Extracted data entries:

:::::

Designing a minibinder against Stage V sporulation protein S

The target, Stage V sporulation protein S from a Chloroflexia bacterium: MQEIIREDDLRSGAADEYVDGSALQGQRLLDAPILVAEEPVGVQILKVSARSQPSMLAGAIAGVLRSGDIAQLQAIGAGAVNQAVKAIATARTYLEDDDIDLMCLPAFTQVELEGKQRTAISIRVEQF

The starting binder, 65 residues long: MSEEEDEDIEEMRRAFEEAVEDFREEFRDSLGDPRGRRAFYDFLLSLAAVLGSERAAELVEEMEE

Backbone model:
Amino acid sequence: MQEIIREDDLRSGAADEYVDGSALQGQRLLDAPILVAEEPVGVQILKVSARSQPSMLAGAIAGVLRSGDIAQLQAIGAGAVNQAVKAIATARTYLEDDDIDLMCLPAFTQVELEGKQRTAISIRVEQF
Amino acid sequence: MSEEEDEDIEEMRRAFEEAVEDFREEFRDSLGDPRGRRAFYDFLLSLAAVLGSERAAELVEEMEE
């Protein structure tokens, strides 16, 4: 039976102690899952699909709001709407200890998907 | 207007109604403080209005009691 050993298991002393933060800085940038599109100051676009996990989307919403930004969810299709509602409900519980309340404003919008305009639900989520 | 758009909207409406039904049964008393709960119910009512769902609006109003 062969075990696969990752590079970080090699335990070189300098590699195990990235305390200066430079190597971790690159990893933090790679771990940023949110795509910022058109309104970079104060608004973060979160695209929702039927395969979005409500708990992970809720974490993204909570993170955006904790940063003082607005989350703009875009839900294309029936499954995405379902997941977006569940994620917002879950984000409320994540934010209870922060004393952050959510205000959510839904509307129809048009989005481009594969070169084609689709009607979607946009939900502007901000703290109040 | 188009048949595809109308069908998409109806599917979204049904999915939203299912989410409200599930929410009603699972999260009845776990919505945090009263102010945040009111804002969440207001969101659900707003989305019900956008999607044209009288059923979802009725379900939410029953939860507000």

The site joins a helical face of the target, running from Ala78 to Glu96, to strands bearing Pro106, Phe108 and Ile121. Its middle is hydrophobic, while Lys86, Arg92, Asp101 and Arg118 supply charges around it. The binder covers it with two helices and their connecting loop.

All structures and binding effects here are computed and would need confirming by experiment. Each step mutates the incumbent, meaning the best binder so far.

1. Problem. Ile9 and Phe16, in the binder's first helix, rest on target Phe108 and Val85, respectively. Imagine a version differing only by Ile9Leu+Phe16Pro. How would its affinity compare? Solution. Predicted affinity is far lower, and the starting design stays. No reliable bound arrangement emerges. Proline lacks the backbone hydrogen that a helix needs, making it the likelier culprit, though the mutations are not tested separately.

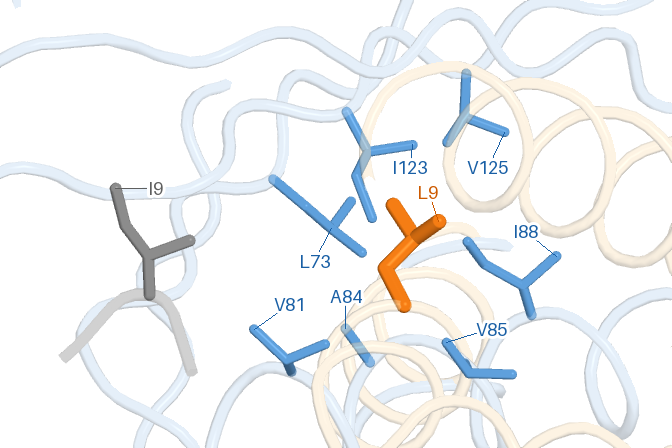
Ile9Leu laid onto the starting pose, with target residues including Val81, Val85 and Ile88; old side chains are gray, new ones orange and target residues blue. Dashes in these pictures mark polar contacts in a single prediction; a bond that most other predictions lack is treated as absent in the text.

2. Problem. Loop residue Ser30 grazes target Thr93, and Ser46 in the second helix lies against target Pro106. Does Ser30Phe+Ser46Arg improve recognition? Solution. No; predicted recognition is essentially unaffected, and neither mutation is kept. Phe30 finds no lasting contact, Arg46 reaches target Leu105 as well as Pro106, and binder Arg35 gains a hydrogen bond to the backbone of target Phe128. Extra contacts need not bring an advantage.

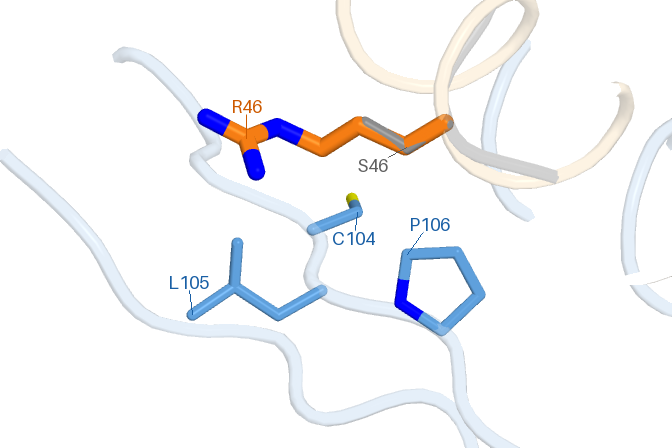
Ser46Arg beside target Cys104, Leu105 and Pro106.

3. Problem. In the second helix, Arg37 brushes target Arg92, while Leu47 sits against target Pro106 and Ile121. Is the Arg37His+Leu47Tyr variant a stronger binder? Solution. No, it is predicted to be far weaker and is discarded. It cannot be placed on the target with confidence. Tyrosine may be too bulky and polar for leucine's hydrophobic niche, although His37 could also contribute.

:::::

Exercise aim =>
For every line above that includes the word "hydrophobic", return the line.

Problem solution =>
The site joins a helical face of the target, running from Ala78 to Glu96, to strands bearing Pro106, Phe108 and Ile121. Its middle is hydrophobic, while Lys86, Arg92, Asp101 and Arg118 supply charges around it. The binder covers it with two helices and their connecting loop.
3. Problem. In the second helix, Arg37 brushes target Arg92, while Leu47 sits against target Pro106 and Ile121. Is the Arg37His+Leu47Tyr variant a stronger binder? Solution. No, it is predicted to be far weaker and is discarded. It cannot be placed on the target with confidence. Tyrosine may be too bulky and polar for leucine's hydrophobic niche, although His37 could also contribute.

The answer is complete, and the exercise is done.